Zo worden de stukken op het bord gezet en een van die stukken is een keizerskind dat al bij zijn geboorte geholpen moet worden. Met het zwaard zonder genade kondigt de strijd die hem te wachten staat zich reeds aan. Het kind is de zoon van een moeder wier naam en leeftijd met precisie worden vermeld en van een vader die weliswaar een scherp omlijnd beroep belichaamt, maar die geen voornamen krijgt, wiens leeftijd slechts bij benadering wordt aangeduid en die in de roman voornamelijk zal bestaan uit attributen (een hoed, een penning, een mes).

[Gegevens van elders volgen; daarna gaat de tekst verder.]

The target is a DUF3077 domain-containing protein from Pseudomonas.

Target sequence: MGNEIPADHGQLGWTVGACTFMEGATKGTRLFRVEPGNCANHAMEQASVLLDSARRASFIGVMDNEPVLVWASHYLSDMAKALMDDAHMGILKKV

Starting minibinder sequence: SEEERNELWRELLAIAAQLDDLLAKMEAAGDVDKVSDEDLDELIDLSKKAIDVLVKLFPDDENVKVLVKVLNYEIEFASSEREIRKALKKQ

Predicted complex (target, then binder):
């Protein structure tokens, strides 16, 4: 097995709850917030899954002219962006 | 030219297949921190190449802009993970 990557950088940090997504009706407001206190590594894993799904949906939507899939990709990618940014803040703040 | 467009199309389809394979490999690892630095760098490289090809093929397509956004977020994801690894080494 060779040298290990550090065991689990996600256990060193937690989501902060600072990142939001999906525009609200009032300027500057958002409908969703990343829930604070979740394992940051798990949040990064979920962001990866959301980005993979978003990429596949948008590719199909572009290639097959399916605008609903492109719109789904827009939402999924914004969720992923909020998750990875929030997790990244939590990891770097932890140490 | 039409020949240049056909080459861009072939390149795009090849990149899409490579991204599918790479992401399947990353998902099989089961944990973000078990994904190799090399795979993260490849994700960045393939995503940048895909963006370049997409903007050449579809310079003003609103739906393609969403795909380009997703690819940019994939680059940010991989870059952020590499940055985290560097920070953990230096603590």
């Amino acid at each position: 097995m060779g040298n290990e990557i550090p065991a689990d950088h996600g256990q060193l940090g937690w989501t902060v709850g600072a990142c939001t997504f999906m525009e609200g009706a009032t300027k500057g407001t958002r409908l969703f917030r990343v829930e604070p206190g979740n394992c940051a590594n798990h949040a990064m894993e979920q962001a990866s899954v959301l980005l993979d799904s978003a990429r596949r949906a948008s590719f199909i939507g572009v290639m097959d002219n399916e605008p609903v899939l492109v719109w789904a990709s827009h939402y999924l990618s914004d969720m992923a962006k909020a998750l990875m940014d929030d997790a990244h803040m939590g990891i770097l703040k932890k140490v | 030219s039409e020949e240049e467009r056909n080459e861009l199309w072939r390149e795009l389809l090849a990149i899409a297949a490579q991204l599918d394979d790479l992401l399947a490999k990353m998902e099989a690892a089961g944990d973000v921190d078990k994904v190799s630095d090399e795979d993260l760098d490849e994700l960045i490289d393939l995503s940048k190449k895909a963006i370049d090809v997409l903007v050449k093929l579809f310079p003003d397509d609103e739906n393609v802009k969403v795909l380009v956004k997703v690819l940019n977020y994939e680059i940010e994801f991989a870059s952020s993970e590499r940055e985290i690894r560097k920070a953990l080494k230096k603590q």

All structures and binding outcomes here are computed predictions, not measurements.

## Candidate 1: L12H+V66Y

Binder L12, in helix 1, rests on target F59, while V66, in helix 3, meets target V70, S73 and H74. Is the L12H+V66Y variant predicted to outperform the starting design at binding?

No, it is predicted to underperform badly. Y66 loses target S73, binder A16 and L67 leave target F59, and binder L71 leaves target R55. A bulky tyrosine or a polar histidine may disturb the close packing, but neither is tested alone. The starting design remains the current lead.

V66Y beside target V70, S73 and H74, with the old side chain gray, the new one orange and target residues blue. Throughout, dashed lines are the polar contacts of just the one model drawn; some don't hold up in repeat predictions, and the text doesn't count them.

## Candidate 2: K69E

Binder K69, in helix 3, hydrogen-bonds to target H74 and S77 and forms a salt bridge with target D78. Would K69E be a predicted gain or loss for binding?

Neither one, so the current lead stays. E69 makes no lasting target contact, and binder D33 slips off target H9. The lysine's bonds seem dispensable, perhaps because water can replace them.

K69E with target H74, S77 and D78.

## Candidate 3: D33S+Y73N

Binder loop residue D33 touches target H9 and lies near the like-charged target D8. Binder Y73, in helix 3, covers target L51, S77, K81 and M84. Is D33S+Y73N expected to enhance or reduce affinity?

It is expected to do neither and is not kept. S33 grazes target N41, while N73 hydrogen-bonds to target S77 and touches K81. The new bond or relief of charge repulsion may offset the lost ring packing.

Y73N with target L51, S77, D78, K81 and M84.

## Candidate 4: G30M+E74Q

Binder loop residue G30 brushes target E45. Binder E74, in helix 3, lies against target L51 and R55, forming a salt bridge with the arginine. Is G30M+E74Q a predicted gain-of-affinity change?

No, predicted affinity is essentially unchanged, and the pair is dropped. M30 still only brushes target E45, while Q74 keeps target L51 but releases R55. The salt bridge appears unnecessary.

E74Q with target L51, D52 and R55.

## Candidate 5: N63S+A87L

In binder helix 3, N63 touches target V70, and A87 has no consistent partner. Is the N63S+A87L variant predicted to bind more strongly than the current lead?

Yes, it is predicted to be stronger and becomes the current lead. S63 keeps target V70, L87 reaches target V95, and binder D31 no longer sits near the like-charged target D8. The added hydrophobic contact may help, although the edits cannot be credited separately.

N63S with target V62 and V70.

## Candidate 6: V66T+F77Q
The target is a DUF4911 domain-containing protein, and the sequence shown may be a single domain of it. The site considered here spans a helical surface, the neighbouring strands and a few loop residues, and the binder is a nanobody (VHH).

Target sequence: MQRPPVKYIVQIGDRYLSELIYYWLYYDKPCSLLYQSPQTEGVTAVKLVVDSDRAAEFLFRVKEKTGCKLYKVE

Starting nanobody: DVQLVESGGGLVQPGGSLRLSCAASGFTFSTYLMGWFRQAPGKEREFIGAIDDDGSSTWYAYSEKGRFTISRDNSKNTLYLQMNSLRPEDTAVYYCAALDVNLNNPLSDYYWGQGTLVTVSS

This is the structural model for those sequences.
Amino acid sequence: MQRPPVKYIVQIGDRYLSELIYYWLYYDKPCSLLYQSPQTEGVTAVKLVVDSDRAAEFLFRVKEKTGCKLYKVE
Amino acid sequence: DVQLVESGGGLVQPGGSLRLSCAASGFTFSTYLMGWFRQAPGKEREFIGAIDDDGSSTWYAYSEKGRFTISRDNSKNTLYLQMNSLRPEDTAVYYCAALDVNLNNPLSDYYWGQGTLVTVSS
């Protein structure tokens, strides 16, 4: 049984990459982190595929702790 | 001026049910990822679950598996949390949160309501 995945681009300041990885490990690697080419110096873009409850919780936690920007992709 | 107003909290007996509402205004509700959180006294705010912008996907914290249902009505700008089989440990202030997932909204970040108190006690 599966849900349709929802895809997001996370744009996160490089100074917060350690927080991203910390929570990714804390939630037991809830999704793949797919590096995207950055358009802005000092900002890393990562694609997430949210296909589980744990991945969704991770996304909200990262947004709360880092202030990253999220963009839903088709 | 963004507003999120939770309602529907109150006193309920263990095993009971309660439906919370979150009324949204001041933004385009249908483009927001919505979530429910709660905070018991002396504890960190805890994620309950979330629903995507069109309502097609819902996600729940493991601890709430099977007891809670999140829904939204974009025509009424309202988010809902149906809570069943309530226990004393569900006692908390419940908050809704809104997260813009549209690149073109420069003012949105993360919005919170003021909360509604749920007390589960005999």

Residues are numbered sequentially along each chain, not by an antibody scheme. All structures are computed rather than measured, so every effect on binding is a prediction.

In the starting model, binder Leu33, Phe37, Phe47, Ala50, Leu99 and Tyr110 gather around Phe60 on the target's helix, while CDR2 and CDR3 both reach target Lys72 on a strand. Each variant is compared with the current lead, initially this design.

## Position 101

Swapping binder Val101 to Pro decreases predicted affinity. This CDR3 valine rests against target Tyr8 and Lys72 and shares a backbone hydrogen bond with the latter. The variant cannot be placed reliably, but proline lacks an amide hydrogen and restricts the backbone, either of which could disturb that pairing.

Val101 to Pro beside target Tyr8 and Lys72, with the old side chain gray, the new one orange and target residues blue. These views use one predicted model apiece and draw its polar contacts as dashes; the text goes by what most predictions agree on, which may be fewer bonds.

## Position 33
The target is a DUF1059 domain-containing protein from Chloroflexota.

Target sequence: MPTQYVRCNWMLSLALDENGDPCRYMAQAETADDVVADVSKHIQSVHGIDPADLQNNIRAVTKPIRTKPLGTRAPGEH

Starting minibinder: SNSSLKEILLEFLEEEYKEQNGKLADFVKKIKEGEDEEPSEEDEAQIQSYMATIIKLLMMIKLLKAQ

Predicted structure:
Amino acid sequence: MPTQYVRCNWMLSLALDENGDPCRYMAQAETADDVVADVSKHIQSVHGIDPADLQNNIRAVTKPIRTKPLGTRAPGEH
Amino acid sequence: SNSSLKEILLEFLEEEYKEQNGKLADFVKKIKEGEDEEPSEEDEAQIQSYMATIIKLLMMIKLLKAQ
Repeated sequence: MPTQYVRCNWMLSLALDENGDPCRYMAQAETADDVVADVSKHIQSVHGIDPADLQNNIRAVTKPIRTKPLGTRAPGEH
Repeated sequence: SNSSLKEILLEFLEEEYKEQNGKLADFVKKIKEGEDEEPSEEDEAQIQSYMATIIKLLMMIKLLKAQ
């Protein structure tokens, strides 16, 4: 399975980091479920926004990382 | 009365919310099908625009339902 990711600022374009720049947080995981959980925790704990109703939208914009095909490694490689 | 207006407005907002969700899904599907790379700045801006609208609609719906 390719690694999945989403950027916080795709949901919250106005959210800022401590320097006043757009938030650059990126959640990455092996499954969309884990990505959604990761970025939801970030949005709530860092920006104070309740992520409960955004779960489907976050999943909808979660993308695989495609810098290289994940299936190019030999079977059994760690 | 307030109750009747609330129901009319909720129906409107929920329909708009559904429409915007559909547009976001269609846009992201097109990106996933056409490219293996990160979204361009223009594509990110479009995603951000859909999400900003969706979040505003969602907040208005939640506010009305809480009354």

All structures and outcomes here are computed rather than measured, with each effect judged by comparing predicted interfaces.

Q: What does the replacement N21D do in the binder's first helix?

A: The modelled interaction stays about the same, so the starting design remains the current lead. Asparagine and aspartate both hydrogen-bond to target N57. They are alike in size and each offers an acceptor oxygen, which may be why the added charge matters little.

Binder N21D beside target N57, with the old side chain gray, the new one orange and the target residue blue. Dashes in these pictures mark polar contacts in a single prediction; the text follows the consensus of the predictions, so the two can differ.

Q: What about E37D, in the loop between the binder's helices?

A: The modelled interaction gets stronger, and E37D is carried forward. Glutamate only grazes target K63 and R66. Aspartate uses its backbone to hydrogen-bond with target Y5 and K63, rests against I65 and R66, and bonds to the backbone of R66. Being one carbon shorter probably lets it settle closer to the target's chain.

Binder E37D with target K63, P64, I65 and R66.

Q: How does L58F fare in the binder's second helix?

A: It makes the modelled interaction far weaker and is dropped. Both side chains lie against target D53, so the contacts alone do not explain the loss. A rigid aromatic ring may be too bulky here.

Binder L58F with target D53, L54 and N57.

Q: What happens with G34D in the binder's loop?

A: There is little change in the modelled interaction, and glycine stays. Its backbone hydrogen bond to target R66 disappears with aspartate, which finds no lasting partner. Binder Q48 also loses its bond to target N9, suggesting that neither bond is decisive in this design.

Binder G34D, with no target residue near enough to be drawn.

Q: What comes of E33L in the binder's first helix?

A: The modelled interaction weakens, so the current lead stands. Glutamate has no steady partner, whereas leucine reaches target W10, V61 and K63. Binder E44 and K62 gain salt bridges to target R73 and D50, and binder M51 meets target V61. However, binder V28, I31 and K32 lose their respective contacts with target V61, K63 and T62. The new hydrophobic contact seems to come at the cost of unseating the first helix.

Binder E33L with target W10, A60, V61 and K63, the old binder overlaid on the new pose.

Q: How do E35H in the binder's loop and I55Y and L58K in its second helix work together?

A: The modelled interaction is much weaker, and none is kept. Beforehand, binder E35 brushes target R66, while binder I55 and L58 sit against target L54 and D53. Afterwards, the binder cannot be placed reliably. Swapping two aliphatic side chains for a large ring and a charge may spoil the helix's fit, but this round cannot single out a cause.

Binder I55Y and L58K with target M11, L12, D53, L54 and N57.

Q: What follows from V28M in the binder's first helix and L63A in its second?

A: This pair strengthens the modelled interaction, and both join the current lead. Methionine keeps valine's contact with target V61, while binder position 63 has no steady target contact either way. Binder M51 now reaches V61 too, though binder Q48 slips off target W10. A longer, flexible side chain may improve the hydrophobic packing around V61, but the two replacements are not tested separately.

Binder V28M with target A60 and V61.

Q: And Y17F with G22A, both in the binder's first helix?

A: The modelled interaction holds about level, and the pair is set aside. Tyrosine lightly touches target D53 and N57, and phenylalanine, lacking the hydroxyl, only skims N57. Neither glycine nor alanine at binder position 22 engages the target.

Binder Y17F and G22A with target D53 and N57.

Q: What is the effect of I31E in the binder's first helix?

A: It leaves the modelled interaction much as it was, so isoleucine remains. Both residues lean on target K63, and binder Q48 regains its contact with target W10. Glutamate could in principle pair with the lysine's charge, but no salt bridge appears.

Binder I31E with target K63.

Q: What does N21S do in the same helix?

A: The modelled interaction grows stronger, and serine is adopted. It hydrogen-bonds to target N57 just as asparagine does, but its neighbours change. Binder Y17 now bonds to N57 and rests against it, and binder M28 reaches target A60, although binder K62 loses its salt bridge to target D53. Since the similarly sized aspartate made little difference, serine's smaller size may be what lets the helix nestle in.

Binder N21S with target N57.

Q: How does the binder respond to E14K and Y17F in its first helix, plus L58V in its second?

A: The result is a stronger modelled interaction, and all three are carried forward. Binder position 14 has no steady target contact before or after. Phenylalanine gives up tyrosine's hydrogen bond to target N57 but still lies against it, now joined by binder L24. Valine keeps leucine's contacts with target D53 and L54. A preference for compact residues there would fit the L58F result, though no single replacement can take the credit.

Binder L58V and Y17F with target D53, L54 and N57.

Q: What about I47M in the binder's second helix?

Zo betreden we de dubbele wereld van deze roman: die van het dagelijks licht en van de demonische duisternis, die van de wet als recht en de wet als macht. Menno ter Braak vatte het mooi samen met potlood op het schutblad van zijn exemplaar van Karakter (Universiteitsbibliotheken Leiden, collectie MtB): “Huiskamerroman in cyclopenroman”. Voor hem stond deze roman boven het groteske Rood Paleis, want zij was opgetrokken “uit een sfeer, waarin B. reëel thuis is, evenals in Bint.”
Het zal de gewezen leraar en praktiserende advocaat mr. F. Bordewijk tamelijk onverschillig hebben gelaten. Men moest de persoon nu eenmaal niet gelijkstellen aan de schrijver, die hij in een laat televisiefragment dan ook aanduidde als “een zekere Bordewijk”.